= Meghar Singh Sakarwar =

Indian Independence Activist

Meghar Singh Sakarwar or Meghar Singh (c. 1820-1860) was a zamindar from Gahmar village in Ghazipur district of present day Uttar Pradesh, India. He participated in the rebellion of 1857 against East India Company supporting the rebel soldiers under Babu Amar Singh.

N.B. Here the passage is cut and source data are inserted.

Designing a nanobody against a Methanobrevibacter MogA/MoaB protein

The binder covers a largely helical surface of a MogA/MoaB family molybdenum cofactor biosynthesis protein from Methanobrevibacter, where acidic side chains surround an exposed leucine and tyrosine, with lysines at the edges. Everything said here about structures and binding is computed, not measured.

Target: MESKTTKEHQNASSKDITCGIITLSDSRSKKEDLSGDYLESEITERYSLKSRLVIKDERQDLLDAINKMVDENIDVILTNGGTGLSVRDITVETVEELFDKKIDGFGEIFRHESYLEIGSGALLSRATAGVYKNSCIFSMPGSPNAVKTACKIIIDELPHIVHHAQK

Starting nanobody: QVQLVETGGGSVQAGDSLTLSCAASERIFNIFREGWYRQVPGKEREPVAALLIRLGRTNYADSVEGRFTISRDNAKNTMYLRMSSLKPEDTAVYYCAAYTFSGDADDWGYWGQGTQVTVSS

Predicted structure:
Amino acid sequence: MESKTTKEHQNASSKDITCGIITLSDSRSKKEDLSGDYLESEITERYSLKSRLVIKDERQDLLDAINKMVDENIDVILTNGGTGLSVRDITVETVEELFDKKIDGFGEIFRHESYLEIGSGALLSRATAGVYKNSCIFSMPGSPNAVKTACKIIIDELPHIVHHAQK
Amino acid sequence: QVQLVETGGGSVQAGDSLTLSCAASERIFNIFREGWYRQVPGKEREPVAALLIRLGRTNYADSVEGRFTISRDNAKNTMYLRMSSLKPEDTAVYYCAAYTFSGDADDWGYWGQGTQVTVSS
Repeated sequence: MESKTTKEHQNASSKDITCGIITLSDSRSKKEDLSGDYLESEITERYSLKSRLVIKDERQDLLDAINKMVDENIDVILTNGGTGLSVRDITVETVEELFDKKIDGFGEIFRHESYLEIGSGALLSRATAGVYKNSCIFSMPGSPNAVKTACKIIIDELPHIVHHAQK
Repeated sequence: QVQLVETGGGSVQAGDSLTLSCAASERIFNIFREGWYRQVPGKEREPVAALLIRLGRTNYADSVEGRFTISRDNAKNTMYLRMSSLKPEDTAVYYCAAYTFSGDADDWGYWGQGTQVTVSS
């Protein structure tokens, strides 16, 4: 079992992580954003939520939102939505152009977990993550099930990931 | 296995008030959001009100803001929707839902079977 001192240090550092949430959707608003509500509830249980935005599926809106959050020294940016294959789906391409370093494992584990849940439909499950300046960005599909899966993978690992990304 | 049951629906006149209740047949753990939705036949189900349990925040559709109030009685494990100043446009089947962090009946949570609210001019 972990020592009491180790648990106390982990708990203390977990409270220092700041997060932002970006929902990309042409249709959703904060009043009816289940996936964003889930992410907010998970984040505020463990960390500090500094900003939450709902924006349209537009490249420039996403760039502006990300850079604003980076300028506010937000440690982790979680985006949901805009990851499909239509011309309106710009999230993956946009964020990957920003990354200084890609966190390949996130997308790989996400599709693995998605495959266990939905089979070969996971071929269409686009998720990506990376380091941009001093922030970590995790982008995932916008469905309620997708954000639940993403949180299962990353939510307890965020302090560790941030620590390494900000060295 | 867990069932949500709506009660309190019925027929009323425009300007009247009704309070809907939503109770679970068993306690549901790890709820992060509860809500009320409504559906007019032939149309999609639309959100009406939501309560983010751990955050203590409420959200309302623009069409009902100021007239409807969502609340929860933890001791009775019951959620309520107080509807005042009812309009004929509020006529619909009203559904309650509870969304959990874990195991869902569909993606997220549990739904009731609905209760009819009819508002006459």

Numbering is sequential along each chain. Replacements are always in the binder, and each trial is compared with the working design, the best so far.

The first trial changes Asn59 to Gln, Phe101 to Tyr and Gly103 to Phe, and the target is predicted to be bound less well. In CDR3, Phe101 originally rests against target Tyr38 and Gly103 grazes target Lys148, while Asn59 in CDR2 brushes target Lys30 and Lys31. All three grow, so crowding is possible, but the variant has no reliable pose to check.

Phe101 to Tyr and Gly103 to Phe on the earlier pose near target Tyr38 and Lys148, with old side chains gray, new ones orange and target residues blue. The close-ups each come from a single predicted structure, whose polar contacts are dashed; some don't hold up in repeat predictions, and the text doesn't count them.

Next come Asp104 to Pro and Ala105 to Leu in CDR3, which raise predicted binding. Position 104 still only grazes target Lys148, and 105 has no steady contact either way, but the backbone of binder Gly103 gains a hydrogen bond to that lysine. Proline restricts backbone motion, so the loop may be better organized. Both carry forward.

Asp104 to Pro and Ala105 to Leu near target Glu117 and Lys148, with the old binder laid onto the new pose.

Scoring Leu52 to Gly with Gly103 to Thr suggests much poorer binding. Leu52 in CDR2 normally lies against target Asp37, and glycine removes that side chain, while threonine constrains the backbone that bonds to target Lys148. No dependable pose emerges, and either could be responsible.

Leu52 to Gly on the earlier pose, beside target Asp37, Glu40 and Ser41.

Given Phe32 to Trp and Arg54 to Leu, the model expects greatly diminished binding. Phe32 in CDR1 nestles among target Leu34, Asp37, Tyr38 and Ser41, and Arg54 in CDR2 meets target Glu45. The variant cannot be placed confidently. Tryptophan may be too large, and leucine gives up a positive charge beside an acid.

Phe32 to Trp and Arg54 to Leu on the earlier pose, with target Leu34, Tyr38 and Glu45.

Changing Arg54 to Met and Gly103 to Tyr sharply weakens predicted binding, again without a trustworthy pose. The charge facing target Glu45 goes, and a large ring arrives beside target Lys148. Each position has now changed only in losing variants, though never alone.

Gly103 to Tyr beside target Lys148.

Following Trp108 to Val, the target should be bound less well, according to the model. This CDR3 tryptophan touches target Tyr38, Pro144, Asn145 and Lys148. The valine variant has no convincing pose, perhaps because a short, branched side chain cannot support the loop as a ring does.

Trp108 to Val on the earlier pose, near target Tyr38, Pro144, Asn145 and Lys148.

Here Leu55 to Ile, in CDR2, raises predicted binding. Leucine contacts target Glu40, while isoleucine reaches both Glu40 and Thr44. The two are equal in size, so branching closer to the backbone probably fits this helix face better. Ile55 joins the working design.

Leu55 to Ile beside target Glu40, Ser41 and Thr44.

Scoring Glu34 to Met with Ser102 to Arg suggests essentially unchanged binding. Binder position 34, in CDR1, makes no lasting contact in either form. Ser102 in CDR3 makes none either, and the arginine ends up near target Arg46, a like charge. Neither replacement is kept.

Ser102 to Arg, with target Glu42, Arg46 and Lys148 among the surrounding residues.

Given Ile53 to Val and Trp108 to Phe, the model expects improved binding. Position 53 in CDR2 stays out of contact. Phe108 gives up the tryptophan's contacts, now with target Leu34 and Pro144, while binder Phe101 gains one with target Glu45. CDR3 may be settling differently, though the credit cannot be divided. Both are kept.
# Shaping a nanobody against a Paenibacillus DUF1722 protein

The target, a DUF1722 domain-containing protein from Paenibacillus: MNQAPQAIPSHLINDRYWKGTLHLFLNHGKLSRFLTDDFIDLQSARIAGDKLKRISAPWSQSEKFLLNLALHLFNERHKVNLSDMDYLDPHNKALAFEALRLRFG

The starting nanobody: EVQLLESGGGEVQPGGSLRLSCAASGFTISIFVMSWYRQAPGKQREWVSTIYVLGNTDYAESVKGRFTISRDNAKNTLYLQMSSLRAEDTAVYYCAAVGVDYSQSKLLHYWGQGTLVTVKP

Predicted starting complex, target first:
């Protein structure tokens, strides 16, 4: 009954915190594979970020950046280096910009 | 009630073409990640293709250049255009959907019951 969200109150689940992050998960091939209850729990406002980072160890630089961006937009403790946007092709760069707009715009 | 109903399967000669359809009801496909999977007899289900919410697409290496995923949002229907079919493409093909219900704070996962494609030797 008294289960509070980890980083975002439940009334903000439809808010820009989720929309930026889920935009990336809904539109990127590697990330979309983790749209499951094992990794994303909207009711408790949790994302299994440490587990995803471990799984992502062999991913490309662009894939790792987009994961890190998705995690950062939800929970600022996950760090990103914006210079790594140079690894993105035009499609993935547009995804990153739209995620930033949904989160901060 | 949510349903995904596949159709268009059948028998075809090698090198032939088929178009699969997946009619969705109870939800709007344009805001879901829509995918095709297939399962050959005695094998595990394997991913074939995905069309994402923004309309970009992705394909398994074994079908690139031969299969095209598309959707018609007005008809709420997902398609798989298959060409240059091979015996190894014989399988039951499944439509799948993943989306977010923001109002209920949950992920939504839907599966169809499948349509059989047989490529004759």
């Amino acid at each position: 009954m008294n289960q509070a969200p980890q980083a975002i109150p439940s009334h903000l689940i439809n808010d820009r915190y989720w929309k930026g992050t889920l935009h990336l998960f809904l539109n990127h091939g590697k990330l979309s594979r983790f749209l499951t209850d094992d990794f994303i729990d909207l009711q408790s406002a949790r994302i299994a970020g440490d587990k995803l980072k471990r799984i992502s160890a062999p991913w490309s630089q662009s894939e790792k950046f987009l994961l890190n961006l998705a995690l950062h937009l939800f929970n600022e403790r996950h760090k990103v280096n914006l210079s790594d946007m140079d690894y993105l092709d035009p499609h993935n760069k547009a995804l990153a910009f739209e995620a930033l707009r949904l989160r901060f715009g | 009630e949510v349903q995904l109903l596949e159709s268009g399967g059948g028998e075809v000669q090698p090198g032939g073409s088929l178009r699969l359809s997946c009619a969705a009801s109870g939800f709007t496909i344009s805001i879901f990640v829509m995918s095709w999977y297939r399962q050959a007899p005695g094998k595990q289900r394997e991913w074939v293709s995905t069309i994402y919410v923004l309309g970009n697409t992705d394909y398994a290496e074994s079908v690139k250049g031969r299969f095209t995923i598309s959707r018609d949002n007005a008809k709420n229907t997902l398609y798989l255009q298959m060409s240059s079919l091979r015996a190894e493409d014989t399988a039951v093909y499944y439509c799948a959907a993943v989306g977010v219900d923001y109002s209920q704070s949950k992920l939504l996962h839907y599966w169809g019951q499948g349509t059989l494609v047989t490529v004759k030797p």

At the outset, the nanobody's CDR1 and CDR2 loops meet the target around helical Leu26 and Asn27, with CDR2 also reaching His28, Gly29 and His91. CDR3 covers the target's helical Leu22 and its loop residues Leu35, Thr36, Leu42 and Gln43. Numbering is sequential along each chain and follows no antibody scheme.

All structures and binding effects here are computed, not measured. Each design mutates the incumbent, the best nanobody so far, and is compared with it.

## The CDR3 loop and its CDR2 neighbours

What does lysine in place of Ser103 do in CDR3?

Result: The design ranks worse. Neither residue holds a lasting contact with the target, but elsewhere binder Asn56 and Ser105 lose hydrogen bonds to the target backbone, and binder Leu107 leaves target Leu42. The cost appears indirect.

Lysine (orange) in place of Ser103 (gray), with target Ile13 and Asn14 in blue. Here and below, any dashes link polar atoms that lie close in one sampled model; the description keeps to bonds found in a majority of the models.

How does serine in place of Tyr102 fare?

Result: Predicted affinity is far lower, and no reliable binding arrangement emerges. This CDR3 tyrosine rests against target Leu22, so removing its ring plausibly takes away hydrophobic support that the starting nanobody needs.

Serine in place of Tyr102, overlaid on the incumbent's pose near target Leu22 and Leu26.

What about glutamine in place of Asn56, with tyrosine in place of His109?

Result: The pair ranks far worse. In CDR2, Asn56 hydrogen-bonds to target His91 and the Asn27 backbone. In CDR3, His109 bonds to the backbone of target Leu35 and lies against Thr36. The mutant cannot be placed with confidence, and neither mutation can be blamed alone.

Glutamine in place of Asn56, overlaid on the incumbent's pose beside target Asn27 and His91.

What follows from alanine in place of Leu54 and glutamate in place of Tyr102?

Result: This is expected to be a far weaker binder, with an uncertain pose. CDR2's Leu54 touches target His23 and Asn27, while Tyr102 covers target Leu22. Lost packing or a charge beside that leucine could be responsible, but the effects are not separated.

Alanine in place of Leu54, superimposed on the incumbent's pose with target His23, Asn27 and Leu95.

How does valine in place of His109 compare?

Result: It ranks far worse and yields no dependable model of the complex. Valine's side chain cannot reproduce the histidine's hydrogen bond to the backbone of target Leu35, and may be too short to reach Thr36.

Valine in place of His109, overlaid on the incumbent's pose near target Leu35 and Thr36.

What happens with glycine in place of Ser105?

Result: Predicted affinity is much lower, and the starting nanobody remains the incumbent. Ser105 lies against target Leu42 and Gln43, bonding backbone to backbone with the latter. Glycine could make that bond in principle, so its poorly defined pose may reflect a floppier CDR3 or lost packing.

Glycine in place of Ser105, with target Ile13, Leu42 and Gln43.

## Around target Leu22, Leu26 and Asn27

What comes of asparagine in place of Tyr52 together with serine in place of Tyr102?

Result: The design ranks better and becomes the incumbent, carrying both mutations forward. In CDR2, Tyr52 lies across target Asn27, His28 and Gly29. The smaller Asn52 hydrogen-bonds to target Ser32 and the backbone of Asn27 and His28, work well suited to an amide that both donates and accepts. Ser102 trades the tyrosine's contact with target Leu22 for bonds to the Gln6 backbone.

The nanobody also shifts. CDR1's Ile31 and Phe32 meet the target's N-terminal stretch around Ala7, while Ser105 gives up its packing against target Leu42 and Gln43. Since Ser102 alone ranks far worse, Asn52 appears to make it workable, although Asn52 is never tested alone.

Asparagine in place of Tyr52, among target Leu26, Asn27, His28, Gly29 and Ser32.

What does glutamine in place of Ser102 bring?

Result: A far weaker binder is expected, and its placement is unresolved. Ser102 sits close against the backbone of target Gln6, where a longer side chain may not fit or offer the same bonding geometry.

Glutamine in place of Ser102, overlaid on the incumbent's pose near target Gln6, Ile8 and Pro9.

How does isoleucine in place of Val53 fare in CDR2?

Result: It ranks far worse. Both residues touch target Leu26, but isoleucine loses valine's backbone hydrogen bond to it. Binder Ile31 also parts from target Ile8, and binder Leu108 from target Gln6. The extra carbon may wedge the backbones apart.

==Role in the 1857 rebellion==
On 6 June 1858, Amar Singh and his troops of 2000 sepoys and 500 sowars arrived in the village of Gahmar in Ghazipur which is situated near the border with Bihar. The SakarwarRajput rebels from this particular region under the leadership of Meghar Singh, wanted assistance from Amar Singh and a letter for alliance was sent from the village requesting his help. Amar Singh accepted this letter of request. In return, Meghar Singh personally rewarded Babu Amar Singh with a nazrana or gift worth Rs 20,000. They exchanged supplies including arms aid and Amar Singh left from Gahmar village on 10 June 1858. One of the reasons for this alliance were the old marital ties shared between the Sakarwar Rajputs and the Ujjainiya Rajputs. Throughout the rest of the summer of 1858, the rebels kept on adding to its size by including more deserters from army sepoys. They kept the British troops engaged in six parganas of Ghazipur and neighbouring regions along the Ganges and Karamnasa rivers.

==Death ==
By the end of December 1858, rebel forces had faced disintegration under continuous military action against them by British troops. Meghar Singh along with his followers escaped to Nepal but the local rulers didn't gave them refuge. In late 1860, he was arrested and after a trial in court at Benares district was executed.